Para quem, como eu, quer perceber melhor os complexos meandros, os interesses em jogo e as cabeças dos teóricos da conspiração, este é um livro muito útil. Foi escrito antes da pandemia da Covid 19, já que a primeira edição foi publicada em 2018, mas tudo o que aqui está, desde as características, pressupostos e mecanismos das teorias da conspiração, aos argumentos em que assentam, passando pela sua instrumentalização, permite fazer a leitura do que aconteceu depois de março de 2020.
Poucos fenómenos, naturais ou criados pelo homem, têm tanto impacto global como uma pandemia perigosa. Um vírus, por definição invisível e microscópico, consegue virar o mundo do avesso.

A pandemia alterou radicalmente o quotidiano das pessoas. Obrigou a declarações de estados de emergência, a restrições de direitos, liberdades e garantias, a medidas de contenção extrema, à criação em tempo record de novos medicamentos e a operações à escala global de inoculação das populações. Fechou empresas, fez evaporar trabalhos, empurrou as pessoas para dentro das quatro paredes de suas casas.
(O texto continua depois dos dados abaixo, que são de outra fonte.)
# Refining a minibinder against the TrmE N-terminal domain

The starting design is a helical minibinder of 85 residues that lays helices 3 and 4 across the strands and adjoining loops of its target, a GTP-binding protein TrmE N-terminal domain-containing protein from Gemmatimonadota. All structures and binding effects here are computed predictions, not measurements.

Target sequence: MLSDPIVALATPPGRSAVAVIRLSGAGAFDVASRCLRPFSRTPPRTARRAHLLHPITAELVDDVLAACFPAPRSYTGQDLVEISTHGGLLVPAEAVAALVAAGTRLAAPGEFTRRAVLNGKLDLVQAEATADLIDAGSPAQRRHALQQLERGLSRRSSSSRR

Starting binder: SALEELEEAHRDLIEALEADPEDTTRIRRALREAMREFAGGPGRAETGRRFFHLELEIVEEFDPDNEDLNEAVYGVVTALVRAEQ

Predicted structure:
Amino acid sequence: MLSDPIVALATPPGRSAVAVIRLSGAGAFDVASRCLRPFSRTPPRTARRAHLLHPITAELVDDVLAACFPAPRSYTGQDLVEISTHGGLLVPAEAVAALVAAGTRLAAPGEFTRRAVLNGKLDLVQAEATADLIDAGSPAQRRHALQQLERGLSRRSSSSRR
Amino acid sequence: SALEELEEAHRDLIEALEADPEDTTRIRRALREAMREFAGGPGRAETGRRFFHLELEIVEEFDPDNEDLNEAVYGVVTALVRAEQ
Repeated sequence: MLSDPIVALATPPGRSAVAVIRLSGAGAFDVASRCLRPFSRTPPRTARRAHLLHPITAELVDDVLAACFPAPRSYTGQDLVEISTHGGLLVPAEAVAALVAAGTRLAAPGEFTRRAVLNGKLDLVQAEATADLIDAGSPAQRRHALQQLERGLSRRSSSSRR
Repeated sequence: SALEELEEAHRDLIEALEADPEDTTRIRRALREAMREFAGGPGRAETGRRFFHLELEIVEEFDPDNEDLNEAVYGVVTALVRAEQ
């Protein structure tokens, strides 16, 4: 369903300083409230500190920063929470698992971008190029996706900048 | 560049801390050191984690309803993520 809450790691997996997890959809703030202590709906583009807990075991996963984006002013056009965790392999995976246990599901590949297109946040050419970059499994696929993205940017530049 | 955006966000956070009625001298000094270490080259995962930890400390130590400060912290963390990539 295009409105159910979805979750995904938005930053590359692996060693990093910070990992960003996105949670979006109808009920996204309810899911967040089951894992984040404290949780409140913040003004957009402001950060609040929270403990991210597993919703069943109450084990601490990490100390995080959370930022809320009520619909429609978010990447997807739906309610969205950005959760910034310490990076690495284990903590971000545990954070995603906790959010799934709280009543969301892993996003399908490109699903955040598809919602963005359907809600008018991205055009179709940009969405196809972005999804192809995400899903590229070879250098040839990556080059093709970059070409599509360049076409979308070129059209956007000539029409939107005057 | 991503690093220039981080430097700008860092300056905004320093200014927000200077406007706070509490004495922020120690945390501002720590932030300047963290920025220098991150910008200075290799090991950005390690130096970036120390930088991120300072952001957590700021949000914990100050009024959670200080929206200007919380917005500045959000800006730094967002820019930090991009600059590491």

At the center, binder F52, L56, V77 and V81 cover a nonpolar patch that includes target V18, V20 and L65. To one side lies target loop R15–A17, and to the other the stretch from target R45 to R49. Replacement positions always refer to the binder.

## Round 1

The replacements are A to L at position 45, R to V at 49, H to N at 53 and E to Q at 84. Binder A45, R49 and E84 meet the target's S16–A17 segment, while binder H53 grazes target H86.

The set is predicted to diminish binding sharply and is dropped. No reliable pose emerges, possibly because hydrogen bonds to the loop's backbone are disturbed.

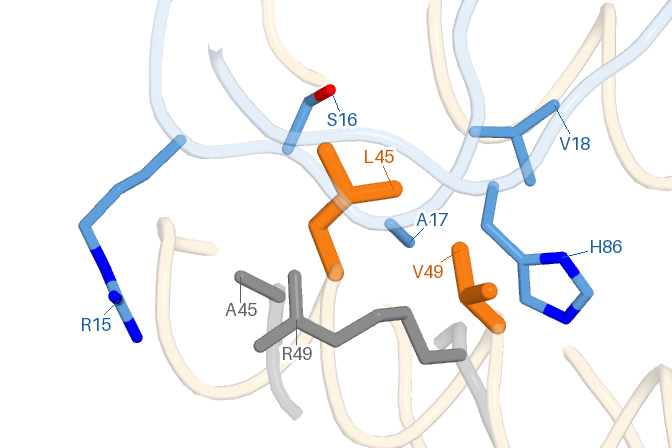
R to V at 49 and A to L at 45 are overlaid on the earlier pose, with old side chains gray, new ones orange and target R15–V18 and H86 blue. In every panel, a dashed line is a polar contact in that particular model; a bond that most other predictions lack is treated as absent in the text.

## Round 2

É, sem qualquer dúvida, o cenário distópico perfeito para alimentar os teóricos da conspiração, mesmo depois do processo de descredibilização que as teorias alternativas sofreram depois da Segunda Guerra Mundial.
É bom de ver que acontecimentos imprevisíveis, transtornantes e difíceis de explicar e entender são terreno fértil para explicações alternativas que imaginam uma super-conspiração. Para algumas pessoas, por razões várias que Butter bem explica, é mais fácil de acreditar na existência de um complô global para dominar o mundo, do que em vírus que se transformam numa perigosa pandemia. E é mais fácil de acreditar que poderosos malévolos estão todos em conluio nos quatro cantos do globo do que, por exemplo, na segurança de medicamentos testados e fiscalizados pelos milhares de especialistas e médicos que compõem a comunidade científica.
LEIA TAMBÉM A ENTREVISTA COM MICHAEL BUTTER:
“Só na segunda metade do século XX é que as teorias da conspiração se transferiram do centro da sociedade para as margens. Paradoxalmente, isto teve o efeito de falarmos cada vez mais nelas”
As bolhas das redes sociais, alimentadas pelos algoritmos poderosos que fazem escalar os conteúdos que geram sentimentos negativos, fazem o resto. Ajudam, com as suas poderosas câmaras de eco, a que coisas impronunciáveis em público, porque geralmente malvistas, se tornem não só pronunciáveis, como partilháveis. Junta estas pessoas em núcleos que se autoalimentam. Faz com que estes teóricos da conspiração se sintam legitimados, fortalecidos, poderosos.E amplifica estas ideias a escalas onde, de outra forma, nunca chegariam.
Aqui estamos, pois. Num mundo onde os médicos, os cientistas e os jornalistas viraram os alvos da raiva dos teóricos da conspiração (eu, que escrevo profusamente sobre o tema, que o diga), porque personificamos não só o sistema que muitos odeiam como os factos que contestam.
Estamos perante um imenso fenómeno que junta desierarquização do conhecimento, conspirações “de baixo” e “de cima”, a ideia de uma carneirização e instrumentalização das populações, estratégias de reverse labelling, um papel especial dos ditos desertores, uma diabolização dos média de referência, um aproveitamento político pelos movimentos e partidos antissistema, mas também uma monetização destes fenómenos por quem neles viu lucrativas oportunidades de negócio e fama. Nesta obra, Michael Butter ajuda, com bases teóricas, estudos científicos e contexto histórico, a enquadrar e compreender tudo isto.
Não conte, no final do livro, sentir-se menos assombrado com as teses e com o facto de haver tanta gente, até à sua volta, que acredita realmente nelas. Mas vai sentir-se, pelo menos, mais acompanhado neste assombro.